The first MANLEY-branded products were introduced in 1989, with Manley Laboratories, Inc. becoming an independent company in 1993. The company's products include microphones, signal processors, dynamic range processors, equalizers, converters, specialized mastering products, tube audio amplifiers, integrated amplifiers, and preamplifiers.

==History==
Recording and film engineer David Manley began designing high fidelity vacuum tube amplifiers in South Africa in 1980. The earliest units he produced were modified LEAK amplifiers. In 1983, the first Vacuum Tube Logic (VTL) tube power amplifiers and preamplifiers went into full-fledged production in the UK for the European market. David, joined by his son Luke introduced the amplifiers to the US market at the 1986 Consumer Electronics Show, where the positive reception convinced them to expand their distribution to the US. Production was eventually moved to Chino, California as Vacuum Tube Logic of America, Inc. (VTL).

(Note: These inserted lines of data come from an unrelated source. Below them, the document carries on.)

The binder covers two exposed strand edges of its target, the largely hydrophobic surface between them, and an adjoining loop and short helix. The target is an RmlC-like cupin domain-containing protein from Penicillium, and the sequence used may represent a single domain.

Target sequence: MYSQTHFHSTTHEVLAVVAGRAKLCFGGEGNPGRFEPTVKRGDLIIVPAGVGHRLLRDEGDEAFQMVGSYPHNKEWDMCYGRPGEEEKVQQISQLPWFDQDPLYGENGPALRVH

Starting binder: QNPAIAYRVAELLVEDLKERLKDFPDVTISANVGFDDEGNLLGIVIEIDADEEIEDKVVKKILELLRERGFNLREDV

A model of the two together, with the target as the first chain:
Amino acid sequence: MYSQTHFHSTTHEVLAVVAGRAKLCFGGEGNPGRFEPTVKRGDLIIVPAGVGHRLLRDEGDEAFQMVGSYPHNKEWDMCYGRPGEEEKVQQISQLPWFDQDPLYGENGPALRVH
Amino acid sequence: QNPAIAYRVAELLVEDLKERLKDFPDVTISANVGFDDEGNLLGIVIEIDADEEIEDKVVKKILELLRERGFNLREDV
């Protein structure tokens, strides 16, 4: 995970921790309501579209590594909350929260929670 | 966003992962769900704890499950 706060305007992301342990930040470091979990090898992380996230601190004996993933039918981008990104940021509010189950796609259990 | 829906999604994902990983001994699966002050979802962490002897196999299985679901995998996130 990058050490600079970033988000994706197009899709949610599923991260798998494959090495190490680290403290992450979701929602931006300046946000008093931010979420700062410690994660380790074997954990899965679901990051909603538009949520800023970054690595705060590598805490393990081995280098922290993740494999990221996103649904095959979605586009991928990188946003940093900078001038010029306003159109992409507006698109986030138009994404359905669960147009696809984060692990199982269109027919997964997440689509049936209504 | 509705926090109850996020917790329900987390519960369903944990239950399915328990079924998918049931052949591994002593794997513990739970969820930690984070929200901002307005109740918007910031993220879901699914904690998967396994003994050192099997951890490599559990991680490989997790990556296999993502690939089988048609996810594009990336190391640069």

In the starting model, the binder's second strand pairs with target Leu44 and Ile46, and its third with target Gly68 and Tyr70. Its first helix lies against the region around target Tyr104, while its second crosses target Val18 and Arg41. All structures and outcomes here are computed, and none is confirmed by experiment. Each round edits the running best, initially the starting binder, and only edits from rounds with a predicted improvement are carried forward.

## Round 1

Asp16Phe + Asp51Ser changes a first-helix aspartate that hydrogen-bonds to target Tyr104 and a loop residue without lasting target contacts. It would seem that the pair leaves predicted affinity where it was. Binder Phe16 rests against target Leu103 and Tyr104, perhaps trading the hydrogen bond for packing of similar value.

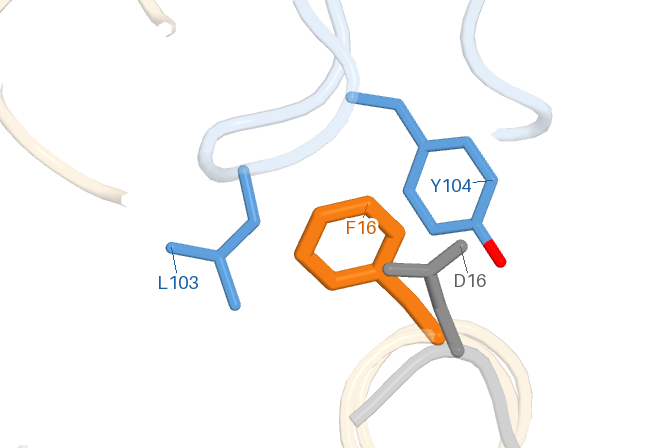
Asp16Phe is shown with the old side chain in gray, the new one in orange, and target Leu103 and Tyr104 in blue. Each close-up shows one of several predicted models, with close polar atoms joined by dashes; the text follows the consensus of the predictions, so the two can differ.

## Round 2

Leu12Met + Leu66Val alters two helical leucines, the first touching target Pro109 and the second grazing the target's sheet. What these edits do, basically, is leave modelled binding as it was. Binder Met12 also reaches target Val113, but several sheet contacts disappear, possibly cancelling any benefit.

In 1988, VTL established MANLEY as a secondary brand, first producing what was conceived as upper echelon high fidelity vacuum tube power amplifiers and preamplifiers for the high fidelity home audio market. The following year, EveAnna Dauray, on sabbatical from Columbia University, had traveled to California. Armed with a few business contacts from her stepfather Albert J. Dauray, who had been part owner of vacuum tube bass amplifier manufacturer Ampeg from 1967―1971, EveAnna had aspirations of getting a job with a guitar amp manufacturer like Crate or Fender. She ended up contacting David and Luke Manley, who hired her to work on the VTL production line building products. After training a new team of assemblers, EveAnna moved into the quality control department.

The first MANLEY-branded products tailored specifically for professional recording studio use were created, namely the 60 dB Microphone Preamplifier, followed by the Manley Enhanced Pultec Equalizer. These products, along with the Reference Cardioid and Reference Gold microphones, were introduced at the 1990 AES Convention in Los Angeles.

David and EveAnna eventually married. In April 1993, David and Luke Manley decided to part ways, with Luke creating a new company, VTL Amplifiers, Inc., and David and EveAnna establishing Manley Laboratories, Inc. and opening a new factory at 13880 Magnolia Ave. in Chino. EveAnna worked her way through every segment of the company: testing, prototyping, engineering, purchasing, sales, service, and production management. In 1996 David Manley moved to France, leaving EveAnna to run the company. Over the next three years, Manley sales doubled. David and EveAnna divorced, and on June 10, 1999, EveAnna Dauray Manley officially assumed the duties of President, CEO and sole owner of Manley Laboratories, Inc. when David resigned as President and assigned his share of the company to her.

In 2010, the first MANLEY-branded plug-ins, based on the Massive Passive EQ, were released by Universal Audio, with plug-in versions of the company's Variable Mu limiter compressor, VOXBOX channel strip, and Microphone Preamplifier later released.

On July 10, 2025, Manley Laboratories, LLC was acquired by Rockforce Tech Holding Inc., a company founded by Dirk Ulrich, a music producer and mastering engineer, who previously founded Brainworx Audio and Plugin Alliance, both which he sold to Native Instruments in 2021.